Purpose: The purposes of this study were (1) to determine the current population-based mortality rate for the surgical treatment of abdominal aortic aneurysms (AAA) in Michigan, (2) to document changes in mortality rates over 11 years, and (3) to identify risk factors for operative mortality.
Methods: A statewide database provided clinical information on all Michigan hospital admissions with a diagnosis of AAA from 1980 to 1990. The mortality rate analysis included all admissions with a primary diagnosis of AAA that underwent repair. Determination of diagnoses and comorbidities were based on International Classification of Diseases-ninth revision-Clinical Modification codes.
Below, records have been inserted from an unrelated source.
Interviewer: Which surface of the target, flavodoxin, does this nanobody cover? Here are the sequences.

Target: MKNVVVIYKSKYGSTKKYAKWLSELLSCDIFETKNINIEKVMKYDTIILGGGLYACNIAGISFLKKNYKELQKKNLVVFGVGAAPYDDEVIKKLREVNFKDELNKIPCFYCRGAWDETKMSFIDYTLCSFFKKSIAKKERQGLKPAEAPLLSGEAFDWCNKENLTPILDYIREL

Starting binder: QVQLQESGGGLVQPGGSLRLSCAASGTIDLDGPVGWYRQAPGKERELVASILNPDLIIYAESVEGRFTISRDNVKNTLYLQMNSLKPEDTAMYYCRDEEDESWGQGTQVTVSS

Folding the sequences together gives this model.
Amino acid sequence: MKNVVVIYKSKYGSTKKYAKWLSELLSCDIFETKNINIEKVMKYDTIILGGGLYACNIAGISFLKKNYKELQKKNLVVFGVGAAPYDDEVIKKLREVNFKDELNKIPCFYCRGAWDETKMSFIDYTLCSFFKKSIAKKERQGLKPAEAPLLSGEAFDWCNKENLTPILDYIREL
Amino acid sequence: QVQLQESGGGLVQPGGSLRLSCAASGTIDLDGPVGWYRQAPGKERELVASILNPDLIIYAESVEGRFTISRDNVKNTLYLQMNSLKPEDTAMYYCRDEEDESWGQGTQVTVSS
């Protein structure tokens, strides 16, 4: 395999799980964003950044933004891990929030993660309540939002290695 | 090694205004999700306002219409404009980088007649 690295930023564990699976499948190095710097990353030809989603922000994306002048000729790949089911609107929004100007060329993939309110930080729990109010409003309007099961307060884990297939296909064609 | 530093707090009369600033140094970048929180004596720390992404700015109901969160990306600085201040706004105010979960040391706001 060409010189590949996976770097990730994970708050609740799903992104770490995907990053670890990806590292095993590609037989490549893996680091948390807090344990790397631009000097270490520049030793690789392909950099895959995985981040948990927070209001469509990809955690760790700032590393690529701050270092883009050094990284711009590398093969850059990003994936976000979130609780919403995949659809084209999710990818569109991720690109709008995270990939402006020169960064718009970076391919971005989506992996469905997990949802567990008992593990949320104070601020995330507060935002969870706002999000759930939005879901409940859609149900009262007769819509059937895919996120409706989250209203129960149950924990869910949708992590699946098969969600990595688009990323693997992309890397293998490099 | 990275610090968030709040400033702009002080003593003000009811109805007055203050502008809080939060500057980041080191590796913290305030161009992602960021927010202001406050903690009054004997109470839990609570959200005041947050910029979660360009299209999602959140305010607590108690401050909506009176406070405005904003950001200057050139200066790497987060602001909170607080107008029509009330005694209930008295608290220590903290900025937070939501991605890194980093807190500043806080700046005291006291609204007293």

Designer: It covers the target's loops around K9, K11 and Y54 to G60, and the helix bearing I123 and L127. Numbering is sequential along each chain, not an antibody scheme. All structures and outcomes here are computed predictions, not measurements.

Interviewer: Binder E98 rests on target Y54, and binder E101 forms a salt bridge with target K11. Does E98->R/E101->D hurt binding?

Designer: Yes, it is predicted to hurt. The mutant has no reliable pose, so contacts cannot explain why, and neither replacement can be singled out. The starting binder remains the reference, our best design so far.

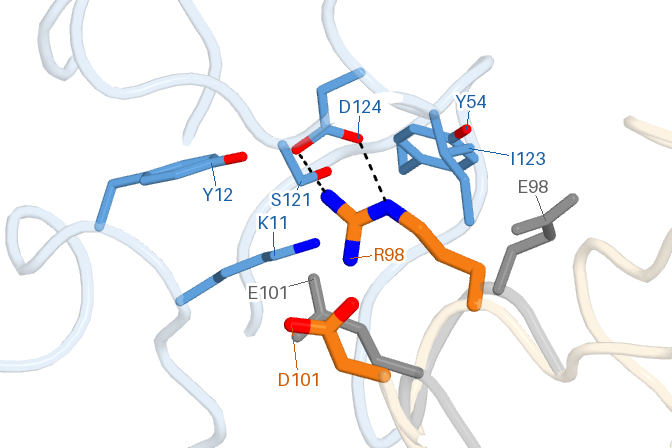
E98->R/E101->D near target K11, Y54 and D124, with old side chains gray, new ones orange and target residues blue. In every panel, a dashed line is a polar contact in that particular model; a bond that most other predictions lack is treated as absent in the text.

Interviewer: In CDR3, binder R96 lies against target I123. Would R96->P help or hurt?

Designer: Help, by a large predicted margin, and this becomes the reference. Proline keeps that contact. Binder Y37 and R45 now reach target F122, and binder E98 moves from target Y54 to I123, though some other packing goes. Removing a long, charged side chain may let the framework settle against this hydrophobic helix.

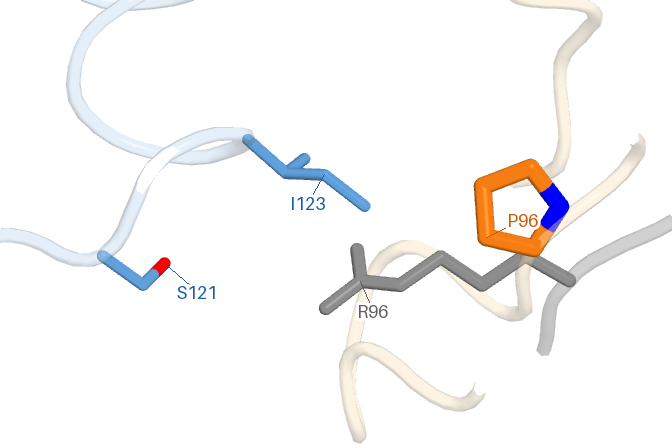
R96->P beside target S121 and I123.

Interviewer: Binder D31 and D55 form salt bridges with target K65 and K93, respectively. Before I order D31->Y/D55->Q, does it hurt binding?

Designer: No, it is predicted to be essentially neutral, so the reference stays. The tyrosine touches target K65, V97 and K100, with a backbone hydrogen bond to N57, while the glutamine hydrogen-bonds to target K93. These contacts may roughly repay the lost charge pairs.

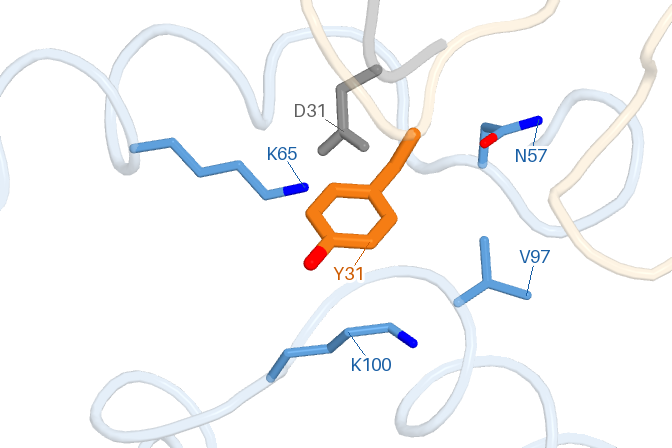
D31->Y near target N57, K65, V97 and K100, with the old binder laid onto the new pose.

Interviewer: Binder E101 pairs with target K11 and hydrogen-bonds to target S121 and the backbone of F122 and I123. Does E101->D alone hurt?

Results: Conventional surgical repairs were performed on 8185 intact and 1829 ruptured AAA. Hospital mortality rates accompanying operation for intact AAA decreased from 13.6% in 1980 to 5.6% in 1990 (p < 0.001). Mortality rates over the 11 years averaged 10.7% in women and 6.8% in men (p < 0.001). Mortality rates averaged 10.7% in 4170 admissions of patients 70 years old or older and 4.2% in 4015 admissions of patients 69 years old or younger. Preexistent kidney failure was associated with an average mortality rate of 41.2% compared with 6.2% without this comorbidity. Preexistent dysrhythmia increased mortality rates from 6.6% to 13.6%. Uncomplicated hypertension, cerebrovascular disease, chronic obstructive pulmonary disease, diabetes, arterial occlusive disease, and ischemic heart disease in recent years were not associated with increased mortality rates. Hospitals with an annual volume of 21 or more intact AAA repairs had a surgical mortality rate of 6.2%, compared with 8.9% in hospitals with lower surgical volume (p < 0.001). Mortality rates for surgical repair of ruptured AAA averaged 49.8% and did not improve significantly over the 11 years studied.
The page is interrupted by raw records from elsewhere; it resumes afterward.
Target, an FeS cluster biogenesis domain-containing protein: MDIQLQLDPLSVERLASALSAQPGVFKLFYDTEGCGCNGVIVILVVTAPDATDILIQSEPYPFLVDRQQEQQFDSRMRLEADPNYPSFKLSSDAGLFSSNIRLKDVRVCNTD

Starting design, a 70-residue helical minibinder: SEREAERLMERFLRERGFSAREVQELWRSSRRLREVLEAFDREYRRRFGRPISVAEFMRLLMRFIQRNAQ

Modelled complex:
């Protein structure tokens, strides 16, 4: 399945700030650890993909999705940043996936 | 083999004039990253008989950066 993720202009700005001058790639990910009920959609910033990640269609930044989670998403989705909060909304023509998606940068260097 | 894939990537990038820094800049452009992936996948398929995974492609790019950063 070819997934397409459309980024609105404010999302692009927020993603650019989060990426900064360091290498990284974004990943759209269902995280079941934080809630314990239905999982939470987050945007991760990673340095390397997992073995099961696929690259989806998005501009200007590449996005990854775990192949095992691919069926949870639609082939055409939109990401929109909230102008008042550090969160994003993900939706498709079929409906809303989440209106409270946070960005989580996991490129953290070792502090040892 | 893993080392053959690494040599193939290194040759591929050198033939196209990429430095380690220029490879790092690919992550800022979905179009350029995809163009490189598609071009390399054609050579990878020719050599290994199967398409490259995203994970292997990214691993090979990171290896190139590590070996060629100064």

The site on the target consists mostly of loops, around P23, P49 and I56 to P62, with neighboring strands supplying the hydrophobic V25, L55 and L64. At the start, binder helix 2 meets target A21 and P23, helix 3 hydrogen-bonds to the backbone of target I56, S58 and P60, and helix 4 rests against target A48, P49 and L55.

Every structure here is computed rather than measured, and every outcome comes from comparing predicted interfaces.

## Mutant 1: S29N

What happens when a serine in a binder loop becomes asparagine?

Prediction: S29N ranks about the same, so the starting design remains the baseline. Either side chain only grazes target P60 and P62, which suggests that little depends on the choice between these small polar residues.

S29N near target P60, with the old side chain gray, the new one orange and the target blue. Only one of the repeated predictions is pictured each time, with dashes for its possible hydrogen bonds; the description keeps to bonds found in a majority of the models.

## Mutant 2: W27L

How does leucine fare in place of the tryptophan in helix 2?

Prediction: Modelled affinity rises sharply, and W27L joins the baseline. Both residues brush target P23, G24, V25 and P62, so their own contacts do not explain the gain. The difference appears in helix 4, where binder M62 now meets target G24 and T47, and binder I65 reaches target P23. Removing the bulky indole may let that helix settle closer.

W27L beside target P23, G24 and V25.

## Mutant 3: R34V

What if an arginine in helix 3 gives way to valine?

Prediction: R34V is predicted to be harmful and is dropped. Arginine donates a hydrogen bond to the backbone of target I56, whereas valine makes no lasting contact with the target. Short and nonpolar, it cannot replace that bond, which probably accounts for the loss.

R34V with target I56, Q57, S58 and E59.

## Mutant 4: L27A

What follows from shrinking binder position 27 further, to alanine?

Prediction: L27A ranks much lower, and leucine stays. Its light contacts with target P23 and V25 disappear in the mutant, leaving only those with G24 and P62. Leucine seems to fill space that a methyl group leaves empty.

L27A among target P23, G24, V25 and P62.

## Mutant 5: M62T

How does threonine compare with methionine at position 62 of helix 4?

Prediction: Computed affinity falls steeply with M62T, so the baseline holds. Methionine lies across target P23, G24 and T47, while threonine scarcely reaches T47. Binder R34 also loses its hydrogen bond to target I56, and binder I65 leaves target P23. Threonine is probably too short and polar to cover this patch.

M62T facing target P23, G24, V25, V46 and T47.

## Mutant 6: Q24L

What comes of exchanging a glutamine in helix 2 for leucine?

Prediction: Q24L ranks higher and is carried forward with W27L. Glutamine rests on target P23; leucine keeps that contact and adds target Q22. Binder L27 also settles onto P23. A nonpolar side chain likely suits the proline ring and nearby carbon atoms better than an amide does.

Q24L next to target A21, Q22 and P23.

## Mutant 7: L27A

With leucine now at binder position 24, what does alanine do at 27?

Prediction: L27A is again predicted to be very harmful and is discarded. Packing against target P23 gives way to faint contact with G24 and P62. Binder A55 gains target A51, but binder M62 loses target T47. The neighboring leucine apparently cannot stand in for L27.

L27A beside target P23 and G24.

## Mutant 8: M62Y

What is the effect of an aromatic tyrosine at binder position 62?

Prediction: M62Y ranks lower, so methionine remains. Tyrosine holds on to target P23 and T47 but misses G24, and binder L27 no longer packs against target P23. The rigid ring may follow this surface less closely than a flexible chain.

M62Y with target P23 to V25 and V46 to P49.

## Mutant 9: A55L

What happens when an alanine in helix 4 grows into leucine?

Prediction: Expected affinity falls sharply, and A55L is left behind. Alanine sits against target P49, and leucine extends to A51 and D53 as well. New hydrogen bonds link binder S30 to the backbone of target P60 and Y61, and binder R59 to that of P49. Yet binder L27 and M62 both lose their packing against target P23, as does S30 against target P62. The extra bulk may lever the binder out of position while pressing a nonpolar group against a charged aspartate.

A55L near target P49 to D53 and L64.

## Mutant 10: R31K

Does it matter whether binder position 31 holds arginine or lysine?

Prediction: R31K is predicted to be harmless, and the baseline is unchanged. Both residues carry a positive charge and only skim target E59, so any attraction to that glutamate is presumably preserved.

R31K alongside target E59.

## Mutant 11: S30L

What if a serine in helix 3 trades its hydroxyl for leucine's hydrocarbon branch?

Conclusion: Despite a dramatic drop in surgical mortality rates, repair of intact AAA remains a formidable undertaking. This population-based series documents a substantially higher mortality rate than most selected series. The unchanged mortality rate for ruptured AAA suggests that development of better algorithms to identify those AAA most apt to rupture and earlier intervention in those instances is likely to improve patient survival rates.